To me, these were elders, and they were not in a mental institution. So I wrote on my piece of paper: “They are being treated like children”, folded it up and gave it to the prof. She never read mine to the class. She was a silver-haired elderly professor, one of the best I ever had. I only remember she called me to her office later and offered me a scholarship, which I didn’t qualify for on account of non-citizens not eligible.
See I was used to grandmothers and grandfathers being consulted over serious matters, being placed at the front of gatherings so that words they spoke were passed on like oracle, and when they interacted with kids, they told them wise things. They were the community’s library, archives and ad hoc commissions. I did my college literature research through the elders in my village.
Then I come to the US and I see a group of elders being talked to like a classroom of kindergarteners. I was in the Upside-Down. I put that in my culture-shock pipe and smoked it slowly.
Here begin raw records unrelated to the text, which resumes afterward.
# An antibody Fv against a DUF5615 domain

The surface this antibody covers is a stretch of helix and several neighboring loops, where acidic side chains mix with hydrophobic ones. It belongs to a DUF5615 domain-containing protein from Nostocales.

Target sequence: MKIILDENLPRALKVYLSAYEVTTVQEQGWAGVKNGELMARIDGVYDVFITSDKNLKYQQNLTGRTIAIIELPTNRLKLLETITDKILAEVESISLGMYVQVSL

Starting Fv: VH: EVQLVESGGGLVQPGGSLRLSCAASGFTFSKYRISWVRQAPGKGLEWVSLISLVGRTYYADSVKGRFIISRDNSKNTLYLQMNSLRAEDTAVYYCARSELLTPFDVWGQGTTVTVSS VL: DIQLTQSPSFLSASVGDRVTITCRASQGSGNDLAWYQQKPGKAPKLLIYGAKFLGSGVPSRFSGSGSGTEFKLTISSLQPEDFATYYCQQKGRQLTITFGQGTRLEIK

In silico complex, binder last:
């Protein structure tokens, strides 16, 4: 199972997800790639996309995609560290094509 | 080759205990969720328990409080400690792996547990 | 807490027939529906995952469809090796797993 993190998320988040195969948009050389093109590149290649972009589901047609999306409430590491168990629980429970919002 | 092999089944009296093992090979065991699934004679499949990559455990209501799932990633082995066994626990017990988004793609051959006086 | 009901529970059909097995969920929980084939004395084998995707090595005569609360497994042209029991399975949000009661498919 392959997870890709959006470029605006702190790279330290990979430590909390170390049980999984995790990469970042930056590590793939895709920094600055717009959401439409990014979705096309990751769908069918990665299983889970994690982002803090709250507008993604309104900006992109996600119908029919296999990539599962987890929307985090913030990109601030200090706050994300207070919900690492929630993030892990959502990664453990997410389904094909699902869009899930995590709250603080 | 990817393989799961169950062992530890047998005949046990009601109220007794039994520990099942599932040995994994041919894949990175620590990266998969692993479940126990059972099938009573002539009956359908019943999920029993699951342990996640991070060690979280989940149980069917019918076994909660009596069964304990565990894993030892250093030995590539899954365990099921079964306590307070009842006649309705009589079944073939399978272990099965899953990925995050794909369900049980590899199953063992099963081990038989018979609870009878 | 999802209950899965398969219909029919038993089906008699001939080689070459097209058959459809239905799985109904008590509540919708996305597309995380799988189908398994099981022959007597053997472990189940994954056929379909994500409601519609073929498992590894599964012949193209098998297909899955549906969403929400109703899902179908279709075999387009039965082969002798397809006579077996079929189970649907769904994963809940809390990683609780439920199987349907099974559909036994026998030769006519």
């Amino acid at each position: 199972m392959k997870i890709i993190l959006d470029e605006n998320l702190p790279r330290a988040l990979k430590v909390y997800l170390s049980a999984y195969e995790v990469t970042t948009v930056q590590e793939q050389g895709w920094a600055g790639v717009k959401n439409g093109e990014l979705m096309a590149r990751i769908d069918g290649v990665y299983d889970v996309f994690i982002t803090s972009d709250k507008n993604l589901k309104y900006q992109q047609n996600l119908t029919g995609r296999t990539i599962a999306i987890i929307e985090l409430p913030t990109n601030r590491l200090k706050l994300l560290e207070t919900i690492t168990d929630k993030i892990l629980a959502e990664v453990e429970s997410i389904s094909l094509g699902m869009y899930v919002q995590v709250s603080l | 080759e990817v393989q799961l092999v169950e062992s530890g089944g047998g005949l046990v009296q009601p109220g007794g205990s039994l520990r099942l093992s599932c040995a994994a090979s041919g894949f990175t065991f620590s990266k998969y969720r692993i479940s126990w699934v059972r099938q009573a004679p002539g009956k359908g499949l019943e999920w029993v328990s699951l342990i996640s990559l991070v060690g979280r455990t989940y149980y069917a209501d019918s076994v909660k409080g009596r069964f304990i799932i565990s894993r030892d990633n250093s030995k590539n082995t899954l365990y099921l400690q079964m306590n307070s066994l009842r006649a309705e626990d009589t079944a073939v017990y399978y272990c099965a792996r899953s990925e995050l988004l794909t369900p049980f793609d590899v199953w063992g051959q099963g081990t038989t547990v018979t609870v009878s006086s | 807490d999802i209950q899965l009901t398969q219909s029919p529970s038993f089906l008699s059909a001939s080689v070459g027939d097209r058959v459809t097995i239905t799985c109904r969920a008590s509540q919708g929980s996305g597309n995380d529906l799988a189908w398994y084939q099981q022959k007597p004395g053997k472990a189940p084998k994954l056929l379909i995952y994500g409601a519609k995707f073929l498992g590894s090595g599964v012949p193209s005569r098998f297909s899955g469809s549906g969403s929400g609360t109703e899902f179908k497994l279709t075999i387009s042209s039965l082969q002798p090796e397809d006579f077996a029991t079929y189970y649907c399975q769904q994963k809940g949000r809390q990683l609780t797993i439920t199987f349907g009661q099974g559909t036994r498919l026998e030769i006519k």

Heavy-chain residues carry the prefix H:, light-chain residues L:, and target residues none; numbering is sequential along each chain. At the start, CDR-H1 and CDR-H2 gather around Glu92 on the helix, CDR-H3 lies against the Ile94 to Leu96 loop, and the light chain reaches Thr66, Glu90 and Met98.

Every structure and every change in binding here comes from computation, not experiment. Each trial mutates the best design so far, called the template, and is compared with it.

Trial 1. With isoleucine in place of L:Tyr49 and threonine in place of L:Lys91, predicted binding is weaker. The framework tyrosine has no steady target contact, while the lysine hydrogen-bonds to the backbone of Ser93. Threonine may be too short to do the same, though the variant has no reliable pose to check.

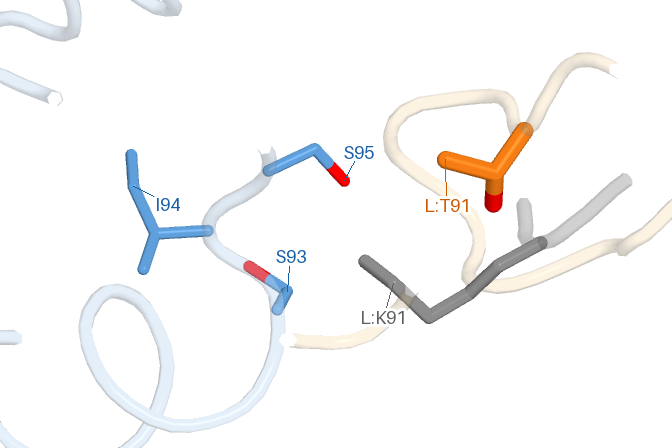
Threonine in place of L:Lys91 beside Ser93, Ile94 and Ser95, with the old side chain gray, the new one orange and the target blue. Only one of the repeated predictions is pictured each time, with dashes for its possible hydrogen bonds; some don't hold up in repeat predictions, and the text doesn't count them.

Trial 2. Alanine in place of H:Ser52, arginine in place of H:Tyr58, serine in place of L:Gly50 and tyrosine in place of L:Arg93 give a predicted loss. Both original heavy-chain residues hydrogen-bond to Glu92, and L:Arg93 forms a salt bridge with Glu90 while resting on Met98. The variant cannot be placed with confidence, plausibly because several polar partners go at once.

Many years later, I’m used to it now. They even do it in ads for assisted living homes so often I never question any more why they don’t show the elderly doing more intelligent activity.
Don’t get me wrong. Games are very important, as is physical exercise, arts, craftwork… But I’m about to go into one of those homes myself in a couple of decades or less, and I want a fun program that will allow me to share some secrets about human beings and a dollop of wisdom with younger people. Western culture, and that includes the Swiss, tends to see aging as a return to nursery school.
So you see where the Swiss newspaper is coming from with this notion that being a grandmother heading a powerful international body is some kind of insult to society’s intelligence. As if Dr. Ngozi Okonjo-Iweala, the gray-haired matriarch, can only be seen through the lens of a Eurocentric assisted living facility.
Imagine a headline about Christina Lagarde- “This grandmother is the boss of the IMF”. It should be applause-worthy, but in western culture, it’s an insult. The apology to Dr. Ngozi should be because the Swiss journalists realize that being called grandmother is not the insult they thought it was in the first place.